Ligaments joining the cartilages of the ribs to the sternum.

103. Such are the boundaries of the cavity of the thorax as far as its walls are solid. The interspaces between these solid portions at the sides are filled up by muscles, principally by those termed the intercostal (fig. LIX.); below, the boundary is formed by the diaphragm (fig. LXI. 2); while above, as has been already stated (69), the cavity is so contracted as only to leave an opening for the passage of certain parts to and from the chest.

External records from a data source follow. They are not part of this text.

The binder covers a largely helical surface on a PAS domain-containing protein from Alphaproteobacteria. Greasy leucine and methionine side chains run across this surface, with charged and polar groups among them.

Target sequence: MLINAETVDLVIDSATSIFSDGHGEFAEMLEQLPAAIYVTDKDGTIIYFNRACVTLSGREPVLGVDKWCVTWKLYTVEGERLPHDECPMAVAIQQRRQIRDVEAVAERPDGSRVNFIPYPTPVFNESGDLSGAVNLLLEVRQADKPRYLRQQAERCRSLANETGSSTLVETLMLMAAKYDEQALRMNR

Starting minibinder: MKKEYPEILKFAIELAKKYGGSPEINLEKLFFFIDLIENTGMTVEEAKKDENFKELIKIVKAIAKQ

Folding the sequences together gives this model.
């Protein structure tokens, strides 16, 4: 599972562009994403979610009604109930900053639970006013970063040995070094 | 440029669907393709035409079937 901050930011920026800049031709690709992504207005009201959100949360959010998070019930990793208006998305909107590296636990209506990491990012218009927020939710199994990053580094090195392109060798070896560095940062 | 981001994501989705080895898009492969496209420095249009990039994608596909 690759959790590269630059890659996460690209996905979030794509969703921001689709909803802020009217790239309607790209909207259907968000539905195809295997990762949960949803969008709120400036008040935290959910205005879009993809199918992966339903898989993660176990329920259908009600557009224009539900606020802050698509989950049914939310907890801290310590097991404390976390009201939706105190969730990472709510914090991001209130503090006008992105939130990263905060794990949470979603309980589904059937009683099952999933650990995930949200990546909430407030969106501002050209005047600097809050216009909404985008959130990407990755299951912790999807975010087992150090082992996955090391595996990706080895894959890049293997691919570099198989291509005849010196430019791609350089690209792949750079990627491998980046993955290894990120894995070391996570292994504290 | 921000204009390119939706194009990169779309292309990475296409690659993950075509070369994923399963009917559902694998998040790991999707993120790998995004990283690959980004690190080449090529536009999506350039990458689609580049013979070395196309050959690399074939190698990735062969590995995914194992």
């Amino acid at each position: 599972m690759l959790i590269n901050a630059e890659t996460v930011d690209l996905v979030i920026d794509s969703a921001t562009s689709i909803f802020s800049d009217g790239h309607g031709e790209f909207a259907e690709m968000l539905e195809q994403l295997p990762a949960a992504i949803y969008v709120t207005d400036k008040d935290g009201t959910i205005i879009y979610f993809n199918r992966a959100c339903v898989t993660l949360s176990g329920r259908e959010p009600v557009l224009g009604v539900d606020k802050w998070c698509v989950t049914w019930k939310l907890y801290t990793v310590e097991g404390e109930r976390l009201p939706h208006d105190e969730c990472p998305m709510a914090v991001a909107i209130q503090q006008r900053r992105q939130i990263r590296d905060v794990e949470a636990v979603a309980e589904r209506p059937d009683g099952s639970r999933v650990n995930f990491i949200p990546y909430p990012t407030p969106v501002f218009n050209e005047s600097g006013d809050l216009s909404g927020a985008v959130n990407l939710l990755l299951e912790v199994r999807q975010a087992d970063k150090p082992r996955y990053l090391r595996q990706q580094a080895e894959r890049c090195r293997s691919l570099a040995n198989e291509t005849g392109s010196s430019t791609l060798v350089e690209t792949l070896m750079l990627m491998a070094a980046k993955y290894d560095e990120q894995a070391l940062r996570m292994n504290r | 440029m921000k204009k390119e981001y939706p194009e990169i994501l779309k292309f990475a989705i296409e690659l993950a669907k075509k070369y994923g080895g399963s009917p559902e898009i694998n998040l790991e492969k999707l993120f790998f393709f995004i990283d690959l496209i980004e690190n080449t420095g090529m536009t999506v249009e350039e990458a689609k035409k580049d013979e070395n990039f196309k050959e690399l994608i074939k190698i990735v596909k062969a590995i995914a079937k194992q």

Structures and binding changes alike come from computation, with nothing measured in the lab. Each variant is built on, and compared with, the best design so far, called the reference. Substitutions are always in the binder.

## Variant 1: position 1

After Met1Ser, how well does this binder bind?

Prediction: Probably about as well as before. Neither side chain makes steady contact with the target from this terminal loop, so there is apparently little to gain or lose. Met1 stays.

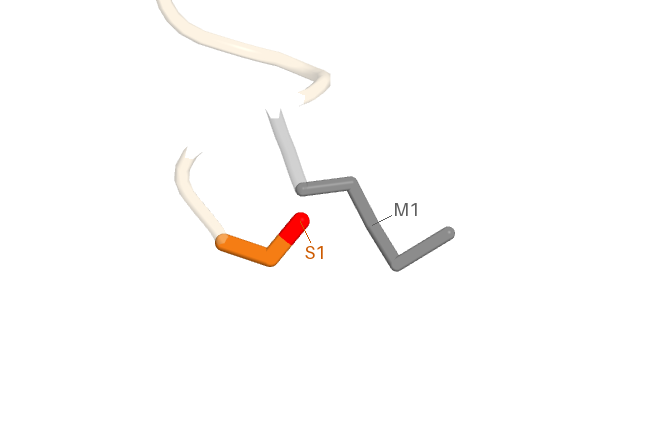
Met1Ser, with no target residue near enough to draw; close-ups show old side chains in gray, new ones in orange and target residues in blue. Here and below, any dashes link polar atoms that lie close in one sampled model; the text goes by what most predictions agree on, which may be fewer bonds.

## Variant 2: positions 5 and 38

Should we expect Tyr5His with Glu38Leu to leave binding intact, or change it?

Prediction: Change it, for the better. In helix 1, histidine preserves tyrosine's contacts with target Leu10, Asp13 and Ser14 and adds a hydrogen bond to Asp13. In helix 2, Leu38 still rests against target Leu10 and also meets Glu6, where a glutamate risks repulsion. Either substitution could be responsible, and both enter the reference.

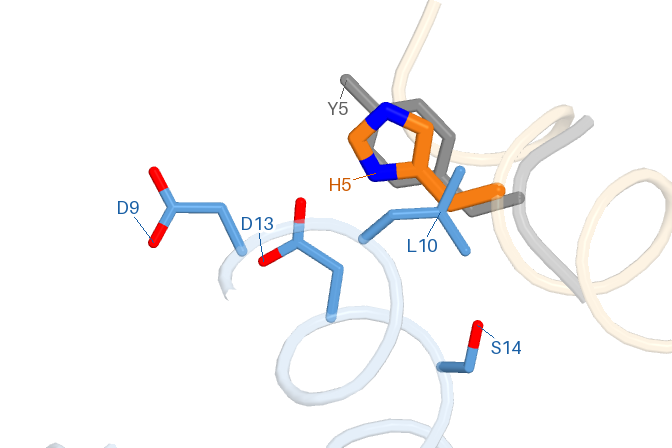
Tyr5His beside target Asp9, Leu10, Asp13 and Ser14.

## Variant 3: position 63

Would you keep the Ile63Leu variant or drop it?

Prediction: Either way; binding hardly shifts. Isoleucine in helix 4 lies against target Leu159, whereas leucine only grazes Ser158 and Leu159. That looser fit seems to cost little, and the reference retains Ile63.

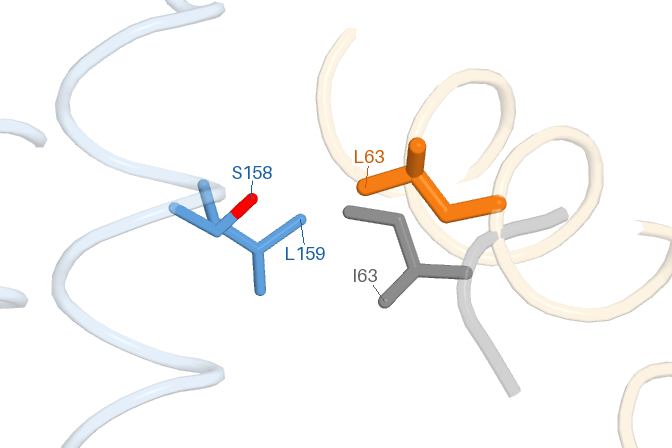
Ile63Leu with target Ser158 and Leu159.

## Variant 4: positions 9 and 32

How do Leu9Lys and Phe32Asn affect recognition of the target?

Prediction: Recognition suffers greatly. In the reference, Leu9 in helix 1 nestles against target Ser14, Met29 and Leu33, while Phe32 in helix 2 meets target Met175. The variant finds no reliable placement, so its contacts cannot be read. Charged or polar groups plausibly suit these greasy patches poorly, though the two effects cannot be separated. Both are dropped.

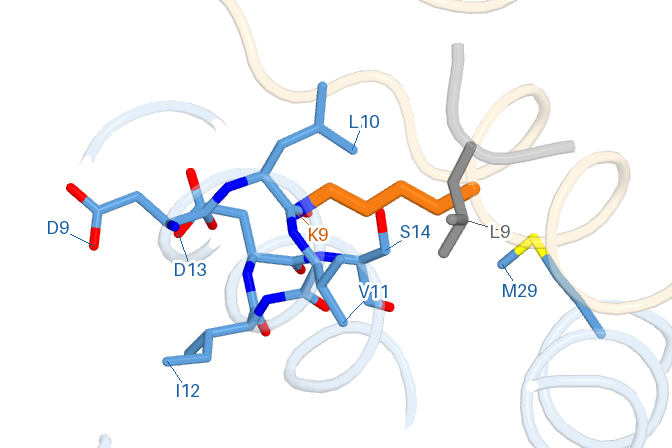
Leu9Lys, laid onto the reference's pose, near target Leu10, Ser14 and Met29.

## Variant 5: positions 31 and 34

A view of the muscles called Intercostals, filling up the
spaces between the ribs.

104. The inner surface of the walls of the thorax, in its whole extent, is lined by a serous membrane, exceedingly thin and delicate, but still firm, called the pleura. The same membrane is reflected over the organs of respiration contained in the cavity, so as to give them an external coat. The membrane itself is every where continuous, and every where the same, whether it line the containing or the contained parts; but it receives a different name as it covers the one or the other: that portion of it which lines the walls of the cavity being called the costal pleura (fig. LXI. a), while that which covers the organs contained in the cavity is termed the pulmonary pleura (fig. LX. 5, 1).

105. A fold of each pleura passes directly across the central part of the cavity of the thorax; extending from the spinal column to the sternum, and dividing the general cavity into two. This portion of the pleura is called the mediastinum, from its situation in the centre of the thorax, and it so completely divides the thoracic cavity into two, that the organs on one side of the chest have no communication with those of the other; so that there may be extensive disease in one cavity (for example, a large accumulation of water,) while the other may be perfectly sound.

106. The main organs contained in the cavity of the thorax are the lungs with their air tube; the heart with its great vessels; and the tube passing from the mouth to the stomach (fig. LX.).

107. The two lungs occupy the sides of the chest (fig. LX. 5). They are completely separated from each other by the membranous partition just described, the mediastinum. Between the two folds of the mediastinum, namely, in the middle of the chest, but inclining somewhat to the left side, is placed the heart, enveloped in another serous membrane, the pericardium (fig. LX. 2, 1).

108. The lungs are moulded to the cavities they fill; whence their figure is conical, the base of the cone being downwards, resting on the diaphragm (fig. LX. 5, b); and the apex upwards, towards the neck (fig. LX. 5).